Records excerpted from a collection:
####################

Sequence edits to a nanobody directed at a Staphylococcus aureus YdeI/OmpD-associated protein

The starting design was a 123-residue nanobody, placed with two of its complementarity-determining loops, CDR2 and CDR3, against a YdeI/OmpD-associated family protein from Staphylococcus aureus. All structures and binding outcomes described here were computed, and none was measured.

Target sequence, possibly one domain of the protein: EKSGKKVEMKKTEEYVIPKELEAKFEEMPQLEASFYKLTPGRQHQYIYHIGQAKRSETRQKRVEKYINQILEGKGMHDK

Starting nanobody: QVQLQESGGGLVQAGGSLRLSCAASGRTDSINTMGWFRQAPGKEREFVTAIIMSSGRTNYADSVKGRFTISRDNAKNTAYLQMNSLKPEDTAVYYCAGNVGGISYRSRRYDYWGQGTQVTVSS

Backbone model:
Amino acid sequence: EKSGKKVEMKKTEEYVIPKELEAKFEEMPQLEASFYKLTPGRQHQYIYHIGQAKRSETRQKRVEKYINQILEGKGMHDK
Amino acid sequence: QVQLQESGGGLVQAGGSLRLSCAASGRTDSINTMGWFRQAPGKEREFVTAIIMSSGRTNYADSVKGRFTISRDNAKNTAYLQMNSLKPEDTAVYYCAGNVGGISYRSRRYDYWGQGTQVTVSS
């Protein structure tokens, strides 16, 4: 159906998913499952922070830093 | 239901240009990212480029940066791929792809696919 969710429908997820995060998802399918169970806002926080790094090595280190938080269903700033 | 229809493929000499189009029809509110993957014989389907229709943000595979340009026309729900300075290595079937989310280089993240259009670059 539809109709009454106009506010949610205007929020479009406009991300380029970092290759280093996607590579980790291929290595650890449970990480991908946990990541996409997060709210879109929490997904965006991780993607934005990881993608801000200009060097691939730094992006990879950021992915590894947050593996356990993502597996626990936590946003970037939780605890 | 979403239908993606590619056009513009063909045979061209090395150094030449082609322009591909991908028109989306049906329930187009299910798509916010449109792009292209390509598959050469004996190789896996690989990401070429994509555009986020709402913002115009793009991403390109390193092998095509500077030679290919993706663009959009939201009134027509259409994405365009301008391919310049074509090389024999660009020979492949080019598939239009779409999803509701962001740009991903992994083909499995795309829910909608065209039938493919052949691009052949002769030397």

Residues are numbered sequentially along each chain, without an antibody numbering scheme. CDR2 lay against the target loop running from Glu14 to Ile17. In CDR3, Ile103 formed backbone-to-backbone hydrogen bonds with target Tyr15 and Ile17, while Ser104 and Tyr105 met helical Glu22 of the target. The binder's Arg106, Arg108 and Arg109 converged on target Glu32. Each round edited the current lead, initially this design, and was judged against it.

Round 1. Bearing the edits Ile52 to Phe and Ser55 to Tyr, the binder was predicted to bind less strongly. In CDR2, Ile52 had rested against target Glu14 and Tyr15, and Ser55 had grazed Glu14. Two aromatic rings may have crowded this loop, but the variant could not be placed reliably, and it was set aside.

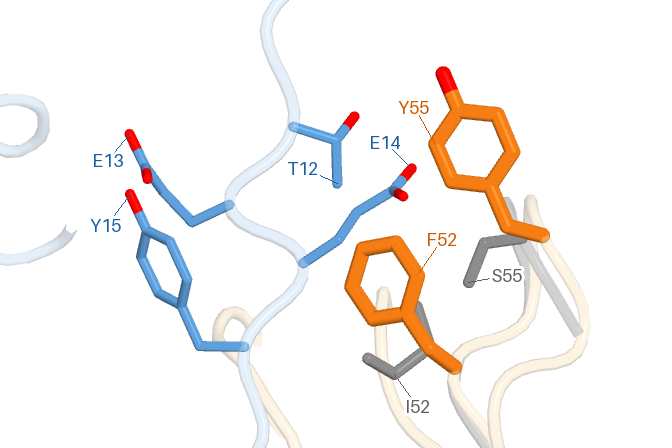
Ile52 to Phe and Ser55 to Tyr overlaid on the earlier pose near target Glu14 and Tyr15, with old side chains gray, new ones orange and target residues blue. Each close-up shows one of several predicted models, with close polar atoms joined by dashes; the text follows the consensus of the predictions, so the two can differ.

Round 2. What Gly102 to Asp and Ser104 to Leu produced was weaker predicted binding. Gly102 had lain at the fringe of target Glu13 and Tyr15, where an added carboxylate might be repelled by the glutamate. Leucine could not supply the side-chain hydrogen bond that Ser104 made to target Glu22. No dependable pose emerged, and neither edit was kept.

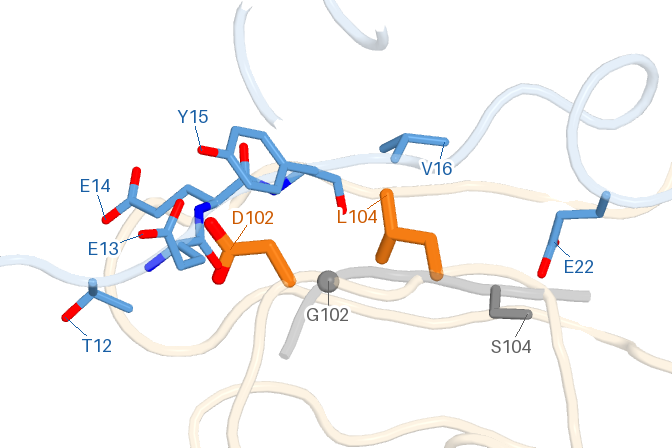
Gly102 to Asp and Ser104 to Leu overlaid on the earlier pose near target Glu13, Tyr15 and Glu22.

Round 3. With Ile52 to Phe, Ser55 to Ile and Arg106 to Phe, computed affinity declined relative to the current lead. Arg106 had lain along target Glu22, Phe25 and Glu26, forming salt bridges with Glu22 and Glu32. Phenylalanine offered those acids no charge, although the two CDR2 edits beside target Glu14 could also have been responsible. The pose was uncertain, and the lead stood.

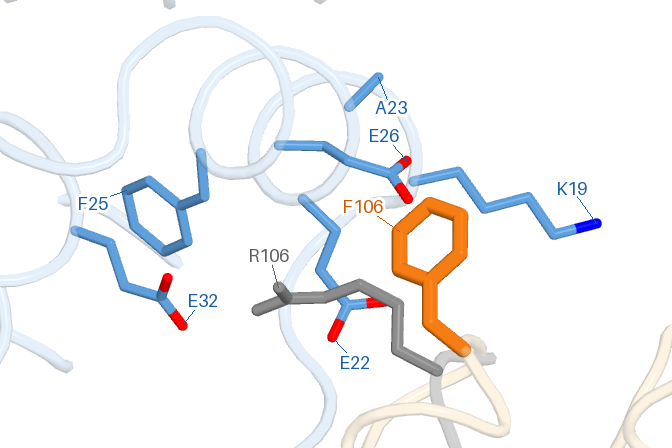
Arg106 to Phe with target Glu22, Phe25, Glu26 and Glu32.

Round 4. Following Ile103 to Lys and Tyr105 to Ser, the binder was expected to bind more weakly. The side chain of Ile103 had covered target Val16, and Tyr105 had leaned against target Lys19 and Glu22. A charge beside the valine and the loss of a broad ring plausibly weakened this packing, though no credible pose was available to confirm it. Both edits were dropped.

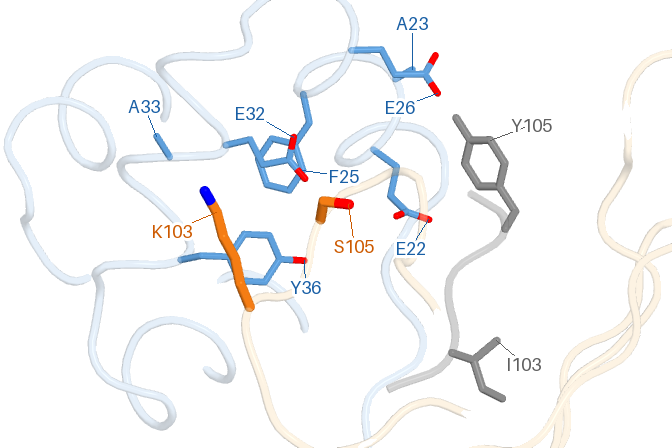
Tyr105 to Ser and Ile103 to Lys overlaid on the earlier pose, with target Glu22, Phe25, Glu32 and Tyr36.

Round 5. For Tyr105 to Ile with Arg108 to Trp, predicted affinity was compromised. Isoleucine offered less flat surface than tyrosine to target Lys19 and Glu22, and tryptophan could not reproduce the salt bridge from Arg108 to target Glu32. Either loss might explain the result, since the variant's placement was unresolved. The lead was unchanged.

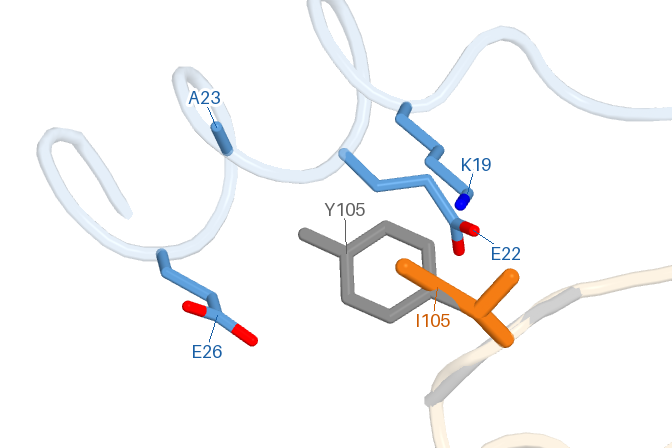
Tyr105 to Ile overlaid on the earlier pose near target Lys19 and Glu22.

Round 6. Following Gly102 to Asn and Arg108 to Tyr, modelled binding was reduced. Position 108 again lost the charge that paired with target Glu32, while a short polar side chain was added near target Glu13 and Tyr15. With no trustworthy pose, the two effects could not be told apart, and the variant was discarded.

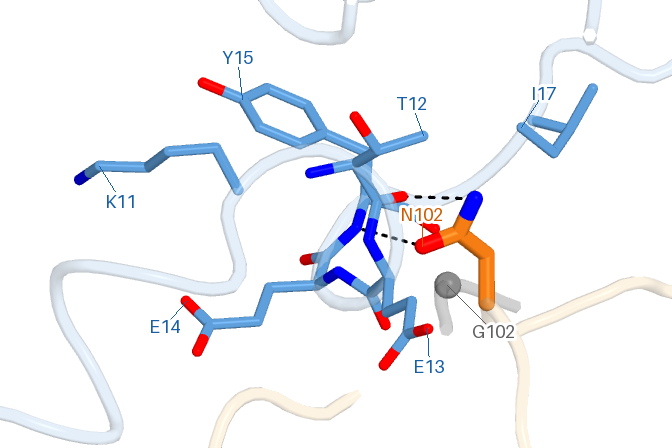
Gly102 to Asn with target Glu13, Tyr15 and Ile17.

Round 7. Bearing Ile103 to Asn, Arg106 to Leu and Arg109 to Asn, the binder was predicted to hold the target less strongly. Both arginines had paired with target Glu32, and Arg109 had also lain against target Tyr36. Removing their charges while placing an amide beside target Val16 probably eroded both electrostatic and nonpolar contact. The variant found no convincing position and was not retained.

####################

### Aim of the task
Repeat, word for word, each of the records, omitting any image they hold.

### Written answer
Sequence edits to a nanobody directed at a Staphylococcus aureus YdeI/OmpD-associated protein

The starting design was a 123-residue nanobody, placed with two of its complementarity-determining loops, CDR2 and CDR3, against a YdeI/OmpD-associated family protein from Staphylococcus aureus. All structures and binding outcomes described here were computed, and none was measured.

Target sequence, possibly one domain of the protein: EKSGKKVEMKKTEEYVIPKELEAKFEEMPQLEASFYKLTPGRQHQYIYHIGQAKRSETRQKRVEKYINQILEGKGMHDK

Starting nanobody: QVQLQESGGGLVQAGGSLRLSCAASGRTDSINTMGWFRQAPGKEREFVTAIIMSSGRTNYADSVKGRFTISRDNAKNTAYLQMNSLKPEDTAVYYCAGNVGGISYRSRRYDYWGQGTQVTVSS

Backbone model:
Amino acid sequence: EKSGKKVEMKKTEEYVIPKELEAKFEEMPQLEASFYKLTPGRQHQYIYHIGQAKRSETRQKRVEKYINQILEGKGMHDK
Amino acid sequence: QVQLQESGGGLVQAGGSLRLSCAASGRTDSINTMGWFRQAPGKEREFVTAIIMSSGRTNYADSVKGRFTISRDNAKNTAYLQMNSLKPEDTAVYYCAGNVGGISYRSRRYDYWGQGTQVTVSS
């Protein structure tokens, strides 16, 4: 159906998913499952922070830093 | 239901240009990212480029940066791929792809696919 969710429908997820995060998802399918169970806002926080790094090595280190938080269903700033 | 229809493929000499189009029809509110993957014989389907229709943000595979340009026309729900300075290595079937989310280089993240259009670059 539809109709009454106009506010949610205007929020479009406009991300380029970092290759280093996607590579980790291929290595650890449970990480991908946990990541996409997060709210879109929490997904965006991780993607934005990881993608801000200009060097691939730094992006990879950021992915590894947050593996356990993502597996626990936590946003970037939780605890 | 979403239908993606590619056009513009063909045979061209090395150094030449082609322009591909991908028109989306049906329930187009299910798509916010449109792009292209390509598959050469004996190789896996690989990401070429994509555009986020709402913002115009793009991403390109390193092998095509500077030679290919993706663009959009939201009134027509259409994405365009301008391919310049074509090389024999660009020979492949080019598939239009779409999803509701962001740009991903992994083909499995795309829910909608065209039938493919052949691009052949002769030397």

Residues are numbered sequentially along each chain, without an antibody numbering scheme. CDR2 lay against the target loop running from Glu14 to Ile17. In CDR3, Ile103 formed backbone-to-backbone hydrogen bonds with target Tyr15 and Ile17, while Ser104 and Tyr105 met helical Glu22 of the target. The binder's Arg106, Arg108 and Arg109 converged on target Glu32. Each round edited the current lead, initially this design, and was judged against it.

Round 1. Bearing the edits Ile52 to Phe and Ser55 to Tyr, the binder was predicted to bind less strongly. In CDR2, Ile52 had rested against target Glu14 and Tyr15, and Ser55 had grazed Glu14. Two aromatic rings may have crowded this loop, but the variant could not be placed reliably, and it was set aside.

Ile52 to Phe and Ser55 to Tyr overlaid on the earlier pose near target Glu14 and Tyr15, with old side chains gray, new ones orange and target residues blue. Each close-up shows one of several predicted models, with close polar atoms joined by dashes; the text follows the consensus of the predictions, so the two can differ.

Round 2. What Gly102 to Asp and Ser104 to Leu produced was weaker predicted binding. Gly102 had lain at the fringe of target Glu13 and Tyr15, where an added carboxylate might be repelled by the glutamate. Leucine could not supply the side-chain hydrogen bond that Ser104 made to target Glu22. No dependable pose emerged, and neither edit was kept.

Gly102 to Asp and Ser104 to Leu overlaid on the earlier pose near target Glu13, Tyr15 and Glu22.

Round 3. With Ile52 to Phe, Ser55 to Ile and Arg106 to Phe, computed affinity declined relative to the current lead. Arg106 had lain along target Glu22, Phe25 and Glu26, forming salt bridges with Glu22 and Glu32. Phenylalanine offered those acids no charge, although the two CDR2 edits beside target Glu14 could also have been responsible. The pose was uncertain, and the lead stood.

Arg106 to Phe with target Glu22, Phe25, Glu26 and Glu32.

Round 4. Following Ile103 to Lys and Tyr105 to Ser, the binder was expected to bind more weakly. The side chain of Ile103 had covered target Val16, and Tyr105 had leaned against target Lys19 and Glu22. A charge beside the valine and the loss of a broad ring plausibly weakened this packing, though no credible pose was available to confirm it. Both edits were dropped.

Tyr105 to Ser and Ile103 to Lys overlaid on the earlier pose, with target Glu22, Phe25, Glu32 and Tyr36.

Round 5. For Tyr105 to Ile with Arg108 to Trp, predicted affinity was compromised. Isoleucine offered less flat surface than tyrosine to target Lys19 and Glu22, and tryptophan could not reproduce the salt bridge from Arg108 to target Glu32. Either loss might explain the result, since the variant's placement was unresolved. The lead was unchanged.

Tyr105 to Ile overlaid on the earlier pose near target Lys19 and Glu22.

Round 6. Following Gly102 to Asn and Arg108 to Tyr, modelled binding was reduced. Position 108 again lost the charge that paired with target Glu32, while a short polar side chain was added near target Glu13 and Tyr15. With no trustworthy pose, the two effects could not be told apart, and the variant was discarded.

Gly102 to Asn with target Glu13, Tyr15 and Ile17.

Round 7. Bearing Ile103 to Asn, Arg106 to Leu and Arg109 to Asn, the binder was predicted to hold the target less strongly. Both arginines had paired with target Glu32, and Arg109 had also lain against target Tyr36. Removing their charges while placing an amide beside target Val16 probably eroded both electrostatic and nonpolar contact. The variant found no convincing position and was not retained.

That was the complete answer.